───── SOURCE DATA ─────
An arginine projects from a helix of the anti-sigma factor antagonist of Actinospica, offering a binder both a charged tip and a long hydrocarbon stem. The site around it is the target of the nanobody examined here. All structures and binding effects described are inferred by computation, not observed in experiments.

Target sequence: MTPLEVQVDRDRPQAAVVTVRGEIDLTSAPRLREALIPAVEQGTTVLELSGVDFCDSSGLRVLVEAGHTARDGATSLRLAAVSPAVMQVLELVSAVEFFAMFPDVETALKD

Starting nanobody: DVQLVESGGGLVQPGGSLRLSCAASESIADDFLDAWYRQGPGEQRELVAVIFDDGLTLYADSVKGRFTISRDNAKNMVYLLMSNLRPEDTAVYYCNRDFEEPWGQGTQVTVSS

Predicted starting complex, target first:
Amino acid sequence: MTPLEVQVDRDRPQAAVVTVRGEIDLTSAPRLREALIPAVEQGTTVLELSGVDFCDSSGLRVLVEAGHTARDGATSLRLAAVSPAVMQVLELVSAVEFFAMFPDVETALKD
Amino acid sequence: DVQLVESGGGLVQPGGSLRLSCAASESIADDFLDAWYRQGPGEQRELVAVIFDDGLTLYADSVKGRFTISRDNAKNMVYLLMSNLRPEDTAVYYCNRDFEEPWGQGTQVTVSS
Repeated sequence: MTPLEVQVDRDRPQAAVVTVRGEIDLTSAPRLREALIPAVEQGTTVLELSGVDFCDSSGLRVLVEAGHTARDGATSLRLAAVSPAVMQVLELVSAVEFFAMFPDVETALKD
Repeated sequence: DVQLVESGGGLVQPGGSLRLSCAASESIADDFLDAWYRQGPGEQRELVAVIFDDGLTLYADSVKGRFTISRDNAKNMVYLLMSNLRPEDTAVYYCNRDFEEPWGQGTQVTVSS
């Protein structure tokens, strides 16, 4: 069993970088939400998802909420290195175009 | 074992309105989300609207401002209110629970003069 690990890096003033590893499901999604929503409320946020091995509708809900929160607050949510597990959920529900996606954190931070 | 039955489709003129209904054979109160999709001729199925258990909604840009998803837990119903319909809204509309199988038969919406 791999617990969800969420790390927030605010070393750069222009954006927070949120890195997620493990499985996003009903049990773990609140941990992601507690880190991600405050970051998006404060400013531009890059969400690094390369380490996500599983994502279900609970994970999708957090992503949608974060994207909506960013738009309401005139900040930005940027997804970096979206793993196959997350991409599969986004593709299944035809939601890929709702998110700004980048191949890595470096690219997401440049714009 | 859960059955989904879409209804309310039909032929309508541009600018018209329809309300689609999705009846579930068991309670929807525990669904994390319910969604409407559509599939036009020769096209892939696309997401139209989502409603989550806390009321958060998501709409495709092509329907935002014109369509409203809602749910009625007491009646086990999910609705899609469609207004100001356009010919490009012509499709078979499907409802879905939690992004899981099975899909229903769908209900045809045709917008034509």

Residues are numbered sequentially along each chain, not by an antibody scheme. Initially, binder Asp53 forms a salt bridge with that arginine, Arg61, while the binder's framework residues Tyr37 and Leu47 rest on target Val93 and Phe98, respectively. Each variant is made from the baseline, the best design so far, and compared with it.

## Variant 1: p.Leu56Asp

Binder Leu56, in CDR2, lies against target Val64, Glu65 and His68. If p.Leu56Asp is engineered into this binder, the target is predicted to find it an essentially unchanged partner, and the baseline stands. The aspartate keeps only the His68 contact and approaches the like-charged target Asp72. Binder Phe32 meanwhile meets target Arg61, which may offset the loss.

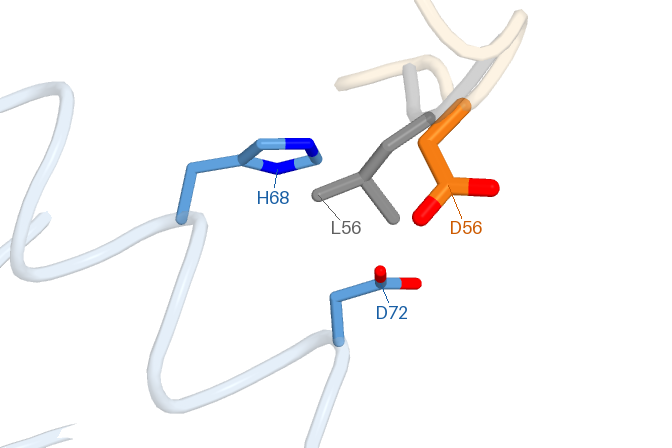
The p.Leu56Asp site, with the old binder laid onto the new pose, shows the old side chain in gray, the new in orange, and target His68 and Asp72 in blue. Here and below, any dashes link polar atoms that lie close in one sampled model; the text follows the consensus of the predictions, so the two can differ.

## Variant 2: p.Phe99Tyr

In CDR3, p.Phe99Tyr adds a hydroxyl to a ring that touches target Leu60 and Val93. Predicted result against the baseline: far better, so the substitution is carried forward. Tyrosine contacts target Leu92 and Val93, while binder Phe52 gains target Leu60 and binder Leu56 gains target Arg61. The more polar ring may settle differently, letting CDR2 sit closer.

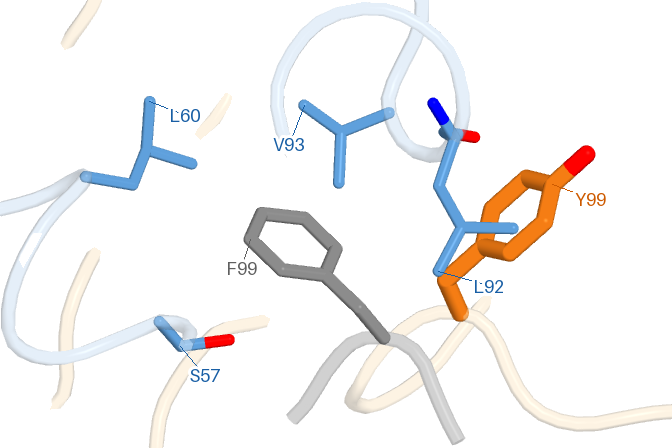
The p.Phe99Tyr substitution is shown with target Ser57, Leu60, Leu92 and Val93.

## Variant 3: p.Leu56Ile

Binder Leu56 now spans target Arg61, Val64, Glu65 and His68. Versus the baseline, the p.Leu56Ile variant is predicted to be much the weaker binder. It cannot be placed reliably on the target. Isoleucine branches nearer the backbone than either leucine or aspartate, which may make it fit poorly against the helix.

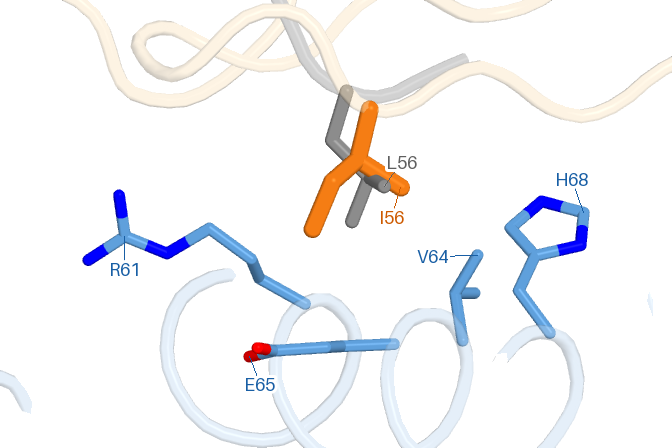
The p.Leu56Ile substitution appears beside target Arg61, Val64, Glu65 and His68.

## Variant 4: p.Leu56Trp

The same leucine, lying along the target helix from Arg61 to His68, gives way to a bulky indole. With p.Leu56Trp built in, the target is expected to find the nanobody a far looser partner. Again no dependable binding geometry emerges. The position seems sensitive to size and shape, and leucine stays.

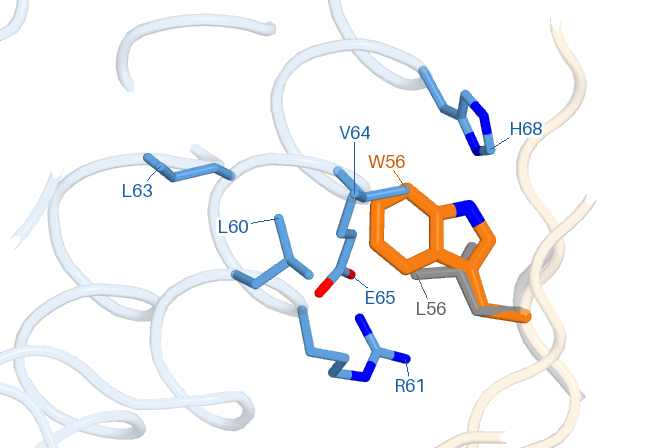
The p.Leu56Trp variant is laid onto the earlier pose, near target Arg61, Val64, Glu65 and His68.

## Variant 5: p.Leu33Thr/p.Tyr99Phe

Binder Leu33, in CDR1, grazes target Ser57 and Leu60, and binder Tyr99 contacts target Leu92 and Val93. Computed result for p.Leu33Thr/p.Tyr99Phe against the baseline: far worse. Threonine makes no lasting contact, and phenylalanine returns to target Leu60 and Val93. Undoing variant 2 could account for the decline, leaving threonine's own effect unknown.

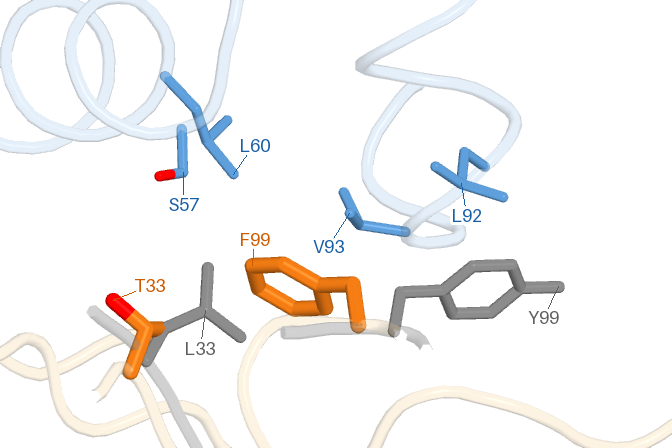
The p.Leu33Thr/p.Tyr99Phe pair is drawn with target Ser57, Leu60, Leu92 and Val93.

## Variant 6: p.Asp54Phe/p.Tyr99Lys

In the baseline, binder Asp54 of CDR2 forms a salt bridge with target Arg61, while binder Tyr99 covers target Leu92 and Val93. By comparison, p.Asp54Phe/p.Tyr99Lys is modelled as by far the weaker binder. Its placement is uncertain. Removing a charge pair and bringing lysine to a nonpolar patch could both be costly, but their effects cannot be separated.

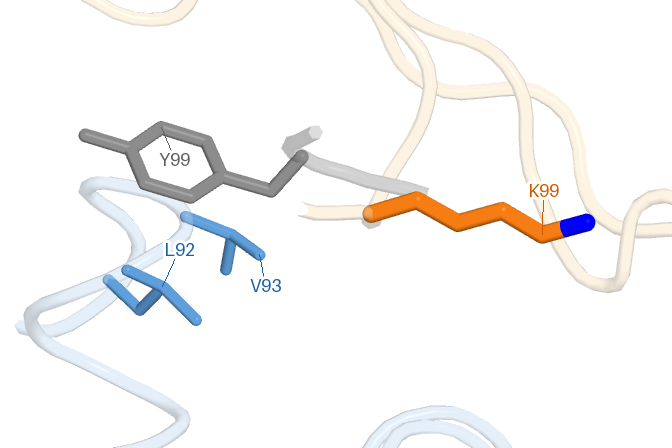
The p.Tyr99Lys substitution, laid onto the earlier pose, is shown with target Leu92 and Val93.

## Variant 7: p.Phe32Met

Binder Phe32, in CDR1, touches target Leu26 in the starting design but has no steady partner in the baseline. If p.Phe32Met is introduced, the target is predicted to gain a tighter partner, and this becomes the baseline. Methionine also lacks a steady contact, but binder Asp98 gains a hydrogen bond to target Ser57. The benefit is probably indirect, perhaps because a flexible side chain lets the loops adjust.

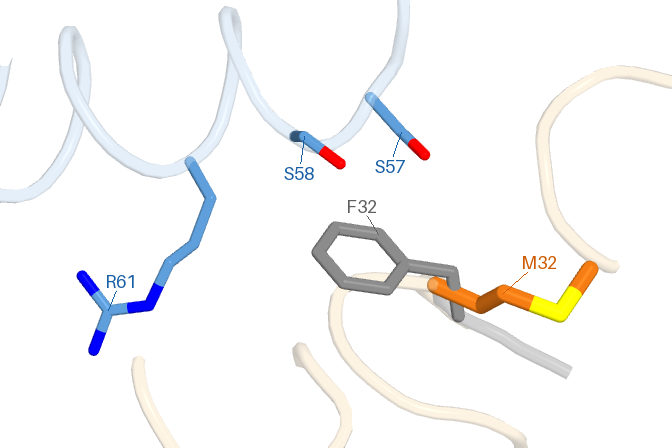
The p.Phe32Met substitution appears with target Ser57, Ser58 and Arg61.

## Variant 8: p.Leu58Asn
─────
> _INSTRUCTIONS FOR THE TASK_
The expected answer is every line in the data above that carries the string "earlier".

> _RESPONSE TO THE EXERCISE_
The p.Leu56Trp variant is laid onto the earlier pose, near target Arg61, Val64, Glu65 and His68.
The p.Tyr99Lys substitution, laid onto the earlier pose, is shown with target Leu92 and Val93.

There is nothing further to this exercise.